Leipziger Buchpreis: Geht das deutsch-deutsche Leben zu Ende?

Helga Schubert hatte sich bereits aus der Literatur zurückgezogen, als sie von der DDR in die BRD erzählte. Im Alter von 80 Jahren wurde sie mit dem Bachmann-Preis ausgezeichnet. Es ist möglich, dass die nächste Ehrung folgen wird.

Gibt es ein Happy End im deutsch-deutschen Leben?

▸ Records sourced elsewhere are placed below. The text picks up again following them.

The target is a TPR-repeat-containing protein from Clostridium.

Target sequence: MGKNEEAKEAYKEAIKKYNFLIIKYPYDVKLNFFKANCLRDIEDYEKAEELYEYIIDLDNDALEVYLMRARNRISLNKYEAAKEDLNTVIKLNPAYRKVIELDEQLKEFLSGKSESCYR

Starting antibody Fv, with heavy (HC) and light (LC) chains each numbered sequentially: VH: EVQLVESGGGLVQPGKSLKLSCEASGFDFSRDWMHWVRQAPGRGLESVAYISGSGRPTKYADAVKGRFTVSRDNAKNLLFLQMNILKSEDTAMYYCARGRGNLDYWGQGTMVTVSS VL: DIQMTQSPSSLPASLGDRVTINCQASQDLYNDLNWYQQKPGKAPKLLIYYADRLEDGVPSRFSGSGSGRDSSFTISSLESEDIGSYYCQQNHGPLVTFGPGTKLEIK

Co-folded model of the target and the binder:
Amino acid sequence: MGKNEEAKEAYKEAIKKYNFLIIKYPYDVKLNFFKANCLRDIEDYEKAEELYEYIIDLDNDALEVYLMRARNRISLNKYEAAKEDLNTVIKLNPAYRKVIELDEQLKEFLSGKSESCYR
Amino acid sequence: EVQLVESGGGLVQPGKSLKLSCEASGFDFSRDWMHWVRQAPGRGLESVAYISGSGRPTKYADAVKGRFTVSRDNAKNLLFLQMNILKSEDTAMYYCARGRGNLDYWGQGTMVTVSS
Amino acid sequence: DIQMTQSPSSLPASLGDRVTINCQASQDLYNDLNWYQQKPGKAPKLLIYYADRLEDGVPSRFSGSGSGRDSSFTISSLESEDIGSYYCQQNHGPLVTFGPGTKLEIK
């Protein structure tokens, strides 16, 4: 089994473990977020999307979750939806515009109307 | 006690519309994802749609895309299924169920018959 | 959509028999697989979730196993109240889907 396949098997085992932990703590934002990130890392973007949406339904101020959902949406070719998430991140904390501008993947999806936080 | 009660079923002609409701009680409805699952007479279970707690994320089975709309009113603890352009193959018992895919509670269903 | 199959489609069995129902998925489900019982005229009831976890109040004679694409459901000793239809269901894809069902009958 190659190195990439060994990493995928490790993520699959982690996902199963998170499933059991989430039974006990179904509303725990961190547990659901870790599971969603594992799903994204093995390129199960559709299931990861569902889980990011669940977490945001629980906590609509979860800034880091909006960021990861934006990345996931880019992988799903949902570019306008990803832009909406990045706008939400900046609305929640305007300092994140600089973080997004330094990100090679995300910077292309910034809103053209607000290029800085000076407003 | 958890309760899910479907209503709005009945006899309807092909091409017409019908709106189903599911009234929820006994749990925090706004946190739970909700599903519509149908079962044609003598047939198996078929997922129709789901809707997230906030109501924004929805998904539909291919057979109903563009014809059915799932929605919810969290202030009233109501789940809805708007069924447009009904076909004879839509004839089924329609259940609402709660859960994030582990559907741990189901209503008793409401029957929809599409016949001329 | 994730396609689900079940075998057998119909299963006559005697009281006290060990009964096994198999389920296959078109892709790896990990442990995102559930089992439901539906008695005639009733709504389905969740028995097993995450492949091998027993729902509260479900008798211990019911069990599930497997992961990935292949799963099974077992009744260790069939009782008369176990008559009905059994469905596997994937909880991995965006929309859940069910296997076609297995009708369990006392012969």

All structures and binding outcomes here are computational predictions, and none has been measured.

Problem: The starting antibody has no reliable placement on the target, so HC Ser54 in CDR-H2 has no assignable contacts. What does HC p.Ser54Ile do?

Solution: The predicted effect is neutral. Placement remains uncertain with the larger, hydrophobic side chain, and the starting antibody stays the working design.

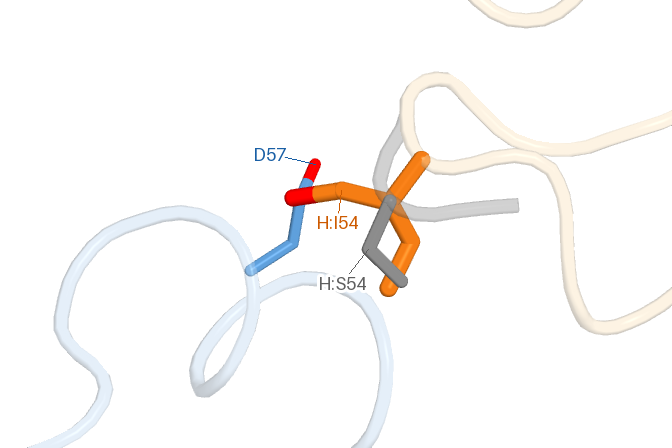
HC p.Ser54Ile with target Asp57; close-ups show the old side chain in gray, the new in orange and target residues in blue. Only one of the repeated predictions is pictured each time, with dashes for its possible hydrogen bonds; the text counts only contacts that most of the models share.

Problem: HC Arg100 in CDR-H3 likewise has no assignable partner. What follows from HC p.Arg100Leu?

Wenn man ein Leben aus der Ferne betrachtet, wird es offensichtlich – hier sind die großen Linien, da ist eine Lücke. Doch je mehr man es untersucht, desto mehr verzweigt es sich, und die einfache Struktur geht verloren… “Nichts ist so klar, wie ich es beim Schreiben oder zumindest beim Lesen erlebe”, schreibt Helga Schubert, 81, in ihrem Buch “Vom Aufstehen”, in dem sie ihr eigenes Leben genau unter die Lupe nimmt, es in 29 Geschichten komprimiert, verrückte Wendungen malt und bis ins kleinste Detail streicht.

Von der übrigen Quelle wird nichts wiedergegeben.